Many see the economics this way, but many others do not.
Perhaps the most common non-economic reason to DIY is to have a critical component of a solution under the client’s direct control. The value of control is perceived to be higher than any cost benefit foregone by not sharing a component that could be multiuse or the cost of hiring scarce skills that might have been provided by a telco. An obvious example of this is when a telecom operator’s workers are unionized. Clients may perceive that their mission critical applications are at risk of being affected by strikes or slowdowns that have nothing to do with them.
In Industry 4.0 applications – which we see as the driver for most P-MBB networks – the devices on a client’s network may be sensors, servos and other modules interacting with their operations technology (OT) components such as autonomous mining equipment, autonomous container cranes or smart factory machines. The OT vendor may insist that the communications network be isolated, even perhaps under that vendor’s control.
Security is another consideration that might be considered a subtopic of control but one that warrants a separate discussion. Mission critical operations need above well average levels of end-to-end reliability, almost by definition. Components at a high risk of compromise require high levels of security. Clients may perceive – rightly or wrongly – that a third-party will not maintain the same level of secure access that they would if they did it themselves.

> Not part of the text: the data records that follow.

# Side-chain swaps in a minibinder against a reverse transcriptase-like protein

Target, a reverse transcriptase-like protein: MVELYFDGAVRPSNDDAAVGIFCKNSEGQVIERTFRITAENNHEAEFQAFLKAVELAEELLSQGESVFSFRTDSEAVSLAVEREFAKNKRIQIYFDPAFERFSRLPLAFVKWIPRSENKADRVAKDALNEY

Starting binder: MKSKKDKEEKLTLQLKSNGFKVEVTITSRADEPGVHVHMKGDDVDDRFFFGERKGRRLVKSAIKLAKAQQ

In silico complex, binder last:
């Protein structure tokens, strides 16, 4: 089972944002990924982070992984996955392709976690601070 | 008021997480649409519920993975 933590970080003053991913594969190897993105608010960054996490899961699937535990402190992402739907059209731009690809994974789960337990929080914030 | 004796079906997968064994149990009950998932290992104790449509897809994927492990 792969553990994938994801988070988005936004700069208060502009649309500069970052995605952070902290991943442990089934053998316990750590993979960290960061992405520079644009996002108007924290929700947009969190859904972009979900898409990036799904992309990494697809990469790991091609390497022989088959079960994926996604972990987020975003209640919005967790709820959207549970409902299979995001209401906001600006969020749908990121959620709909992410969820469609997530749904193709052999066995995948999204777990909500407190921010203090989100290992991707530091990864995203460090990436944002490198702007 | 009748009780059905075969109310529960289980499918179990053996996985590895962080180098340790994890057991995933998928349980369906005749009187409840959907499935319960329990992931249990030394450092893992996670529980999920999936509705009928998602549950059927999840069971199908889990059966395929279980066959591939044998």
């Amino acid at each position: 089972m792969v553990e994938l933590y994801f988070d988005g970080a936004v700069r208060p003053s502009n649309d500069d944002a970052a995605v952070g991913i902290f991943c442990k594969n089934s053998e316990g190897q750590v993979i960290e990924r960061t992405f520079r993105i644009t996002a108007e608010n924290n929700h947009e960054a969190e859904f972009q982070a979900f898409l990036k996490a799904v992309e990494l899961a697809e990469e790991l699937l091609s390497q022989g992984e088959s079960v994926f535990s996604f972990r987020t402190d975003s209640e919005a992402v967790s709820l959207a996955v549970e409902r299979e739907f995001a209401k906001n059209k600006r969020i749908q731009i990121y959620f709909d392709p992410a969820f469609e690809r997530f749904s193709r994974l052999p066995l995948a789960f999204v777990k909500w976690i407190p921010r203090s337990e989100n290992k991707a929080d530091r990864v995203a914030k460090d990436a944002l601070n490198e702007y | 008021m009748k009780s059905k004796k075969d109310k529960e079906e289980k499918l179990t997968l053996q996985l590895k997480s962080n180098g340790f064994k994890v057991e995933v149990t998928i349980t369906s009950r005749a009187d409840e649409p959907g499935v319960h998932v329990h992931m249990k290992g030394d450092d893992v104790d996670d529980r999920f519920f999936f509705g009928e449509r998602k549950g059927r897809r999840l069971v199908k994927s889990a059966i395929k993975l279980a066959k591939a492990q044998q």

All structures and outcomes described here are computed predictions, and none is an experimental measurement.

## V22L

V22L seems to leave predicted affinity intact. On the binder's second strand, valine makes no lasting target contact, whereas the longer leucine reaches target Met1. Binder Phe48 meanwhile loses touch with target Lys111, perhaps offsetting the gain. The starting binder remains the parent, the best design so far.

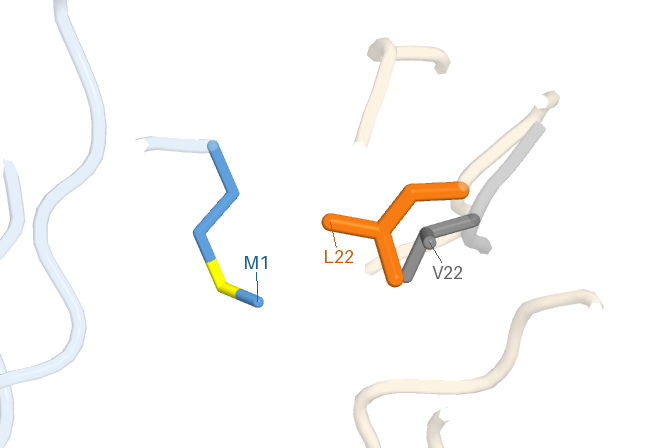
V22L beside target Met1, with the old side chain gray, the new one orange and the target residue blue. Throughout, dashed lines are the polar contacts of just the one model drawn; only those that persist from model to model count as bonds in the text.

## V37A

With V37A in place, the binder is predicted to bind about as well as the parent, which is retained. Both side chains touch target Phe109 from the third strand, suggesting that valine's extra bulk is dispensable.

In our research we are finding that a P-MBB has many subcomponents and the arguments about control, security, economies of scale and economies of scope may be different for each. There may be regulatory restrictions (e.g. in the use of spectrum) that may require an MNO to be involved no matter what the client would prefer from a control or security aspect.
Rent versus Buy
In some sense the decision to go Managed Services or DIY for an enterprise private network is like renting an apartment versus building your own house. A Managed Services solution the renting-an-apartment alternative: everything is done for you, it may be cheaper short-term and you may find it easier to finance a monthly fee rather than an upfront purchase, but your scope for customization and control over the environment you live in is limited.
But DIY should not be though of as buying an empty lot, going to the lumber yard, ordering a bunch of raw materials and then building everything with the equipment you have on your tool belt.
Rather DIY for P-MBB is more like acting as your own general contractor: for some stuff you will hire a subcontractor; for other stuff, you will have to hire licensed tradespersons because regulation requires it (like plumbers or electricians), and some stuff you will really do yourself (hammer or paintbrush in hand).
DIY is always the way you wanted it and you have absolute control over the outcome but sometimes it can cost more, and the execution can be a little rocky.
Title Reference: Frankly I did not plan on a rock music reference; it was just the most obvious title, a term we are using in our research. But doing a quick search on Spotify, I ran across an album of the same name by the long-forgotten Punk group, Ian Dury and the Blockheads. I owned the LP at one time (or had it on cassette tape maybe) and I remember (fondly) many of the songs even though I was more of a ‘New Wave’ fan in the late 70s / early 80s. Unfortunately, Spotify has decided that the album is Explicit (that was Punk after all) and it is perhaps better for the preservation of my family-friendly-rating not to develop this note any further.